En 1995, de nouvelles vitrocéramiques d’oxyfluorures ont été découvertes. Ces vitrocéramiques contenant des nanocristaux de LaF3 à faible énergie de phonon, ont été réalisées à partir de traitements thermiques dans le système Na2O-Al2O3-SiO2 (NAS) contenant du Lanthane [27]. Les propriétés optiques de ces nouvelles vitrocéramiques dopées aux terres rares ont été étudiées [30-36]. Plus récemment, de nouvelles phases cristallisées, toujours contenant des terres-rares, telles que KPb2Cl5 [37], LaTi2O7, [38] ou encore BaBr2, ont été développées [39].

En 1996, Mortier et al. ont réussi à fabriquer des vitrocéramiques ultra-transparentes dans le système GeO2-PbO-PbF2 dopées avec ErF3, YbF3, et CeF3 [40-41]. Un traitement thermique à 360°C conduit à une forte nucléation hétérogène de cristallites de 8 nm de PbF2,

En 2001, Tick et al. ont créé une nouvelle fibre vitrocéramique mono-mode dopée Nd3+ à partir du verre 30SiO2-15Al2O3-29CdF2-17PbF2-4YF3-5ZnF2. Des cristaux de 29CdF2-17PbF2-YF3 occupant 10% du volume et générant des pertes inférieures à 1dB/m ont été développés en traitant thermiquement une fibre [42].

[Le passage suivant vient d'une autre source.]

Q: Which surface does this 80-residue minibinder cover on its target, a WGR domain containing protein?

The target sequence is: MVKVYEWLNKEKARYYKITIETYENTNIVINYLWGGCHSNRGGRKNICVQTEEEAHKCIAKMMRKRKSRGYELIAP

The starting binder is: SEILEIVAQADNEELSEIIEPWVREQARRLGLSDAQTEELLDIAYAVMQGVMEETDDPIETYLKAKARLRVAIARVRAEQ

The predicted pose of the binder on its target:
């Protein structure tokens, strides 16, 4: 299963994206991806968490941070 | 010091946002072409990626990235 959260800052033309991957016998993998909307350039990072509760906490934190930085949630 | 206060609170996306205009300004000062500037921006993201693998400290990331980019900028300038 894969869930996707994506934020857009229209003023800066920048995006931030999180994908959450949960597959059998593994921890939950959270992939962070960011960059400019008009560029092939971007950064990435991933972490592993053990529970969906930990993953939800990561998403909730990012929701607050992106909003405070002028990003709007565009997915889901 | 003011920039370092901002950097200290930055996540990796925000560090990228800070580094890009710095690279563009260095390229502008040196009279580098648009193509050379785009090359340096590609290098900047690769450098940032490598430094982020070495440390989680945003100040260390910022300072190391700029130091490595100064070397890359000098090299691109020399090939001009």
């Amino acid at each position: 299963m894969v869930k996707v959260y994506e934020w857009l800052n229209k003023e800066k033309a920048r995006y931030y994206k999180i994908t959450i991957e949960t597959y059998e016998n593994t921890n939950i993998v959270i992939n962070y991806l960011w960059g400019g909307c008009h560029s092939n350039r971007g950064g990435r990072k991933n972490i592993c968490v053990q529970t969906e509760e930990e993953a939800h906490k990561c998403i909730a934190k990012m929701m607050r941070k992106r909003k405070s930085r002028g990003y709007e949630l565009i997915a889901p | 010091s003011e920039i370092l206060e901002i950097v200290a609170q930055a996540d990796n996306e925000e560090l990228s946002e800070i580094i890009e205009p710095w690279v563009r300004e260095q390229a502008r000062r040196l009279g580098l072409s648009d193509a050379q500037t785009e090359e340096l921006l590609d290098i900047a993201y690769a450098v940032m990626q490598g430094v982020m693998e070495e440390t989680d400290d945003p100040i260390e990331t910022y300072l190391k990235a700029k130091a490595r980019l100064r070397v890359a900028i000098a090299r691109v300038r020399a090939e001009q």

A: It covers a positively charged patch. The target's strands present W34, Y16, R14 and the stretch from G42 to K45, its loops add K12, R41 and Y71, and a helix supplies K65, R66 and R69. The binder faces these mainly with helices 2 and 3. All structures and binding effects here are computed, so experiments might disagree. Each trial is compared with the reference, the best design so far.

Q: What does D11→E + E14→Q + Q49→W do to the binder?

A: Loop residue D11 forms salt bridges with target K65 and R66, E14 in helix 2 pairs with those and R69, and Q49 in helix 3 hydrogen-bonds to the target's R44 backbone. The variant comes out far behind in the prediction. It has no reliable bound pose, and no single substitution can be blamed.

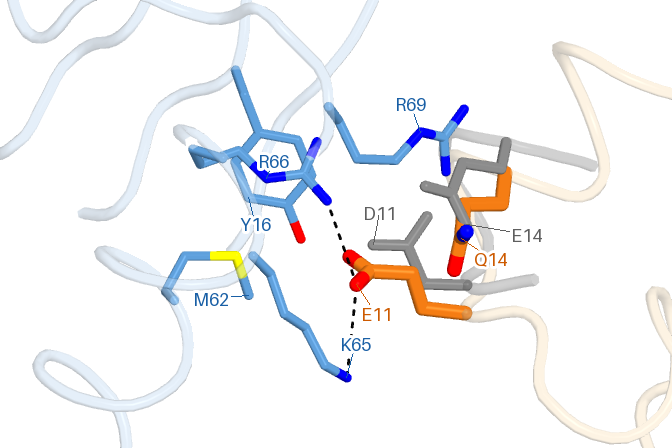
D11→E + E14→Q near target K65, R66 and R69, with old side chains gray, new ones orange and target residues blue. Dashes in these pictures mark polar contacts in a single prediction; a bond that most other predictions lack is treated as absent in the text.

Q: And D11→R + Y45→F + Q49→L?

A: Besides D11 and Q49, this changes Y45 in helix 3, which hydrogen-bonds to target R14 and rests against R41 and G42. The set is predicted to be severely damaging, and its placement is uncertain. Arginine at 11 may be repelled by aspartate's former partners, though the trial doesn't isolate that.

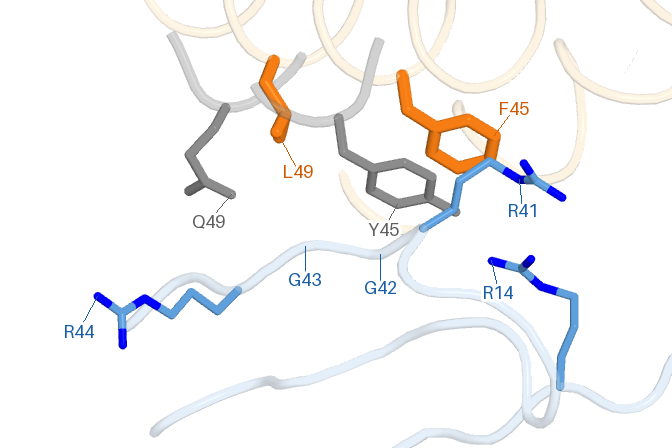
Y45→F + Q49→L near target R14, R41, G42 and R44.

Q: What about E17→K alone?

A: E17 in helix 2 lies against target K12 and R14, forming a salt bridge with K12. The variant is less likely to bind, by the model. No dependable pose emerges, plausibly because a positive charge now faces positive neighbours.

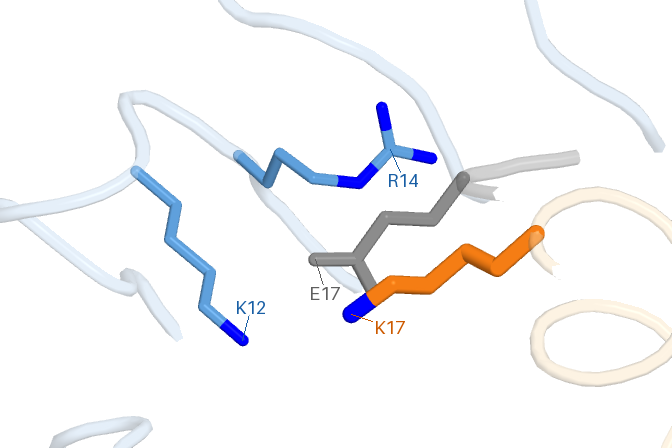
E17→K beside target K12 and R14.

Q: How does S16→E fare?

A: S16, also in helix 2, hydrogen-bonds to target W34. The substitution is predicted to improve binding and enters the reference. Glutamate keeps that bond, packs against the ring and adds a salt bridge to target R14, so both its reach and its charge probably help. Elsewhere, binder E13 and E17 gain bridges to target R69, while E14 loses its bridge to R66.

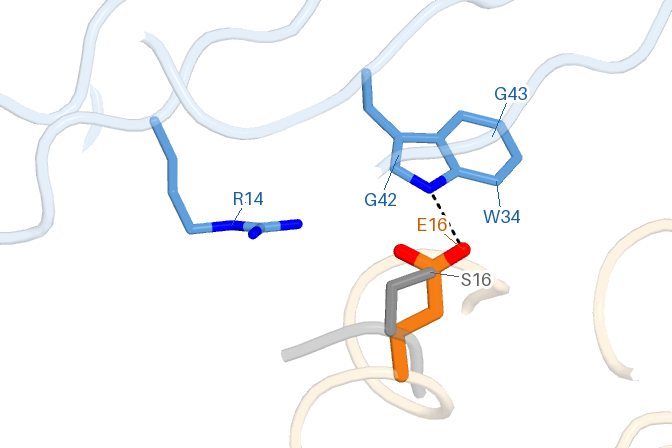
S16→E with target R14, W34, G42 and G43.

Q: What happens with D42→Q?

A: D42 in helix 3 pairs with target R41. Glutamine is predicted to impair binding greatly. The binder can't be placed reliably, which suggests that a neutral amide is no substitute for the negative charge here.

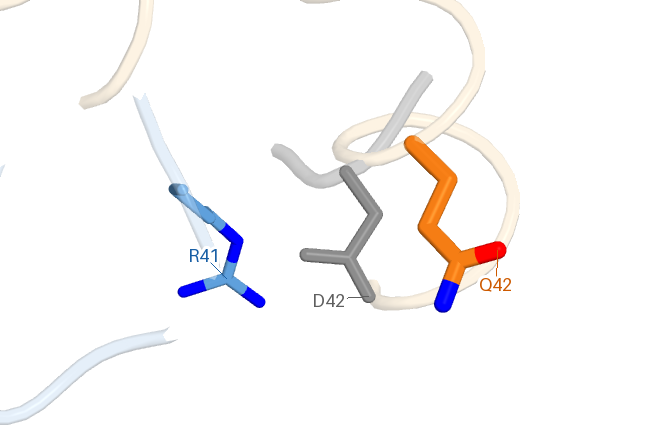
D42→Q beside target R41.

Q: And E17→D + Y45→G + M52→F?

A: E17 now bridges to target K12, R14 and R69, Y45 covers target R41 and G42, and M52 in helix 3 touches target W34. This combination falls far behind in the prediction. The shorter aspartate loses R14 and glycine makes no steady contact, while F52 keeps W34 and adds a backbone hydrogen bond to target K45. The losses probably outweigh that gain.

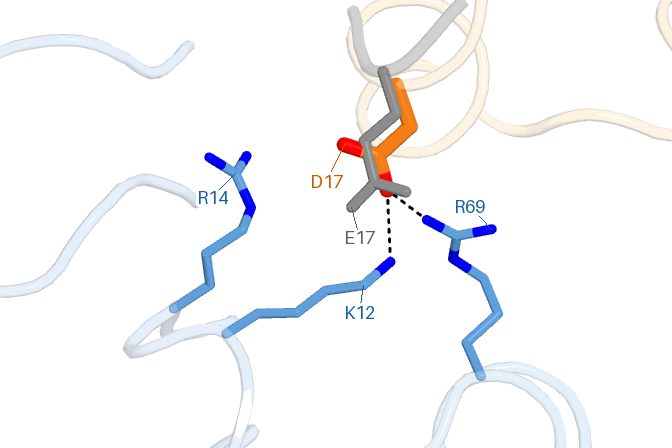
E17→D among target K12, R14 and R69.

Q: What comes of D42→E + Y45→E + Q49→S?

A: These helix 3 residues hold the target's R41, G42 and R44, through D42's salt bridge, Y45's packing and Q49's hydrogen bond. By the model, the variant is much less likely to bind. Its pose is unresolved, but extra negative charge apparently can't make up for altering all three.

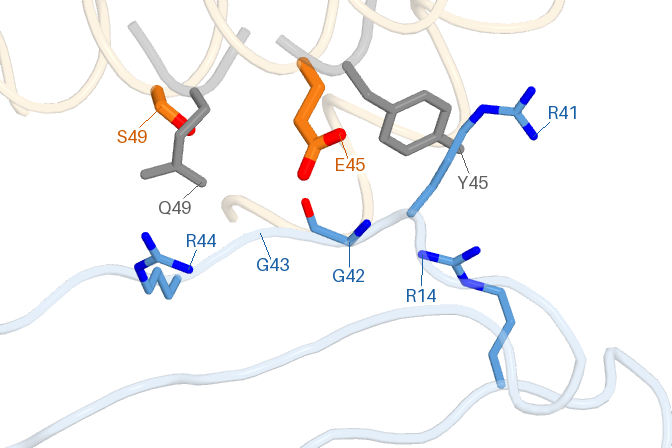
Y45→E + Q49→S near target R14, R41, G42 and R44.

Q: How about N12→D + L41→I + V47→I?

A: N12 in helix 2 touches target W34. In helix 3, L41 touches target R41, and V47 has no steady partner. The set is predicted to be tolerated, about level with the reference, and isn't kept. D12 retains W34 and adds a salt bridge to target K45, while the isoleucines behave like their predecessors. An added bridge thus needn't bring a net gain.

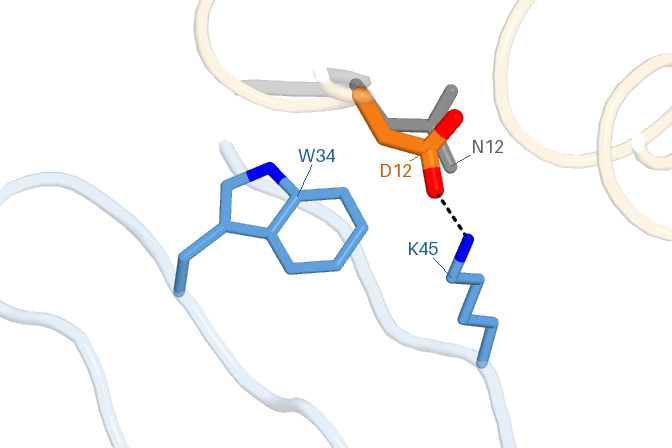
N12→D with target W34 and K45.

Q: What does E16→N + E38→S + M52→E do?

A ce jour, les études portent encore essentiellement sur la nanocristallisation de LaF3 et de PbF2 dans de nouvelles matrices vitreuses et s’orientent vers la cristallisation de particules d’environ 10-15 nm de MF2 (avec M= Ba, Sr, Ca, Cd) tels que CaF2 et BaF2 dans les systèmes respectifs SiO2–Al2O3–CaO–NaF–CaF2 [43] et SiO2-BaF2 [44].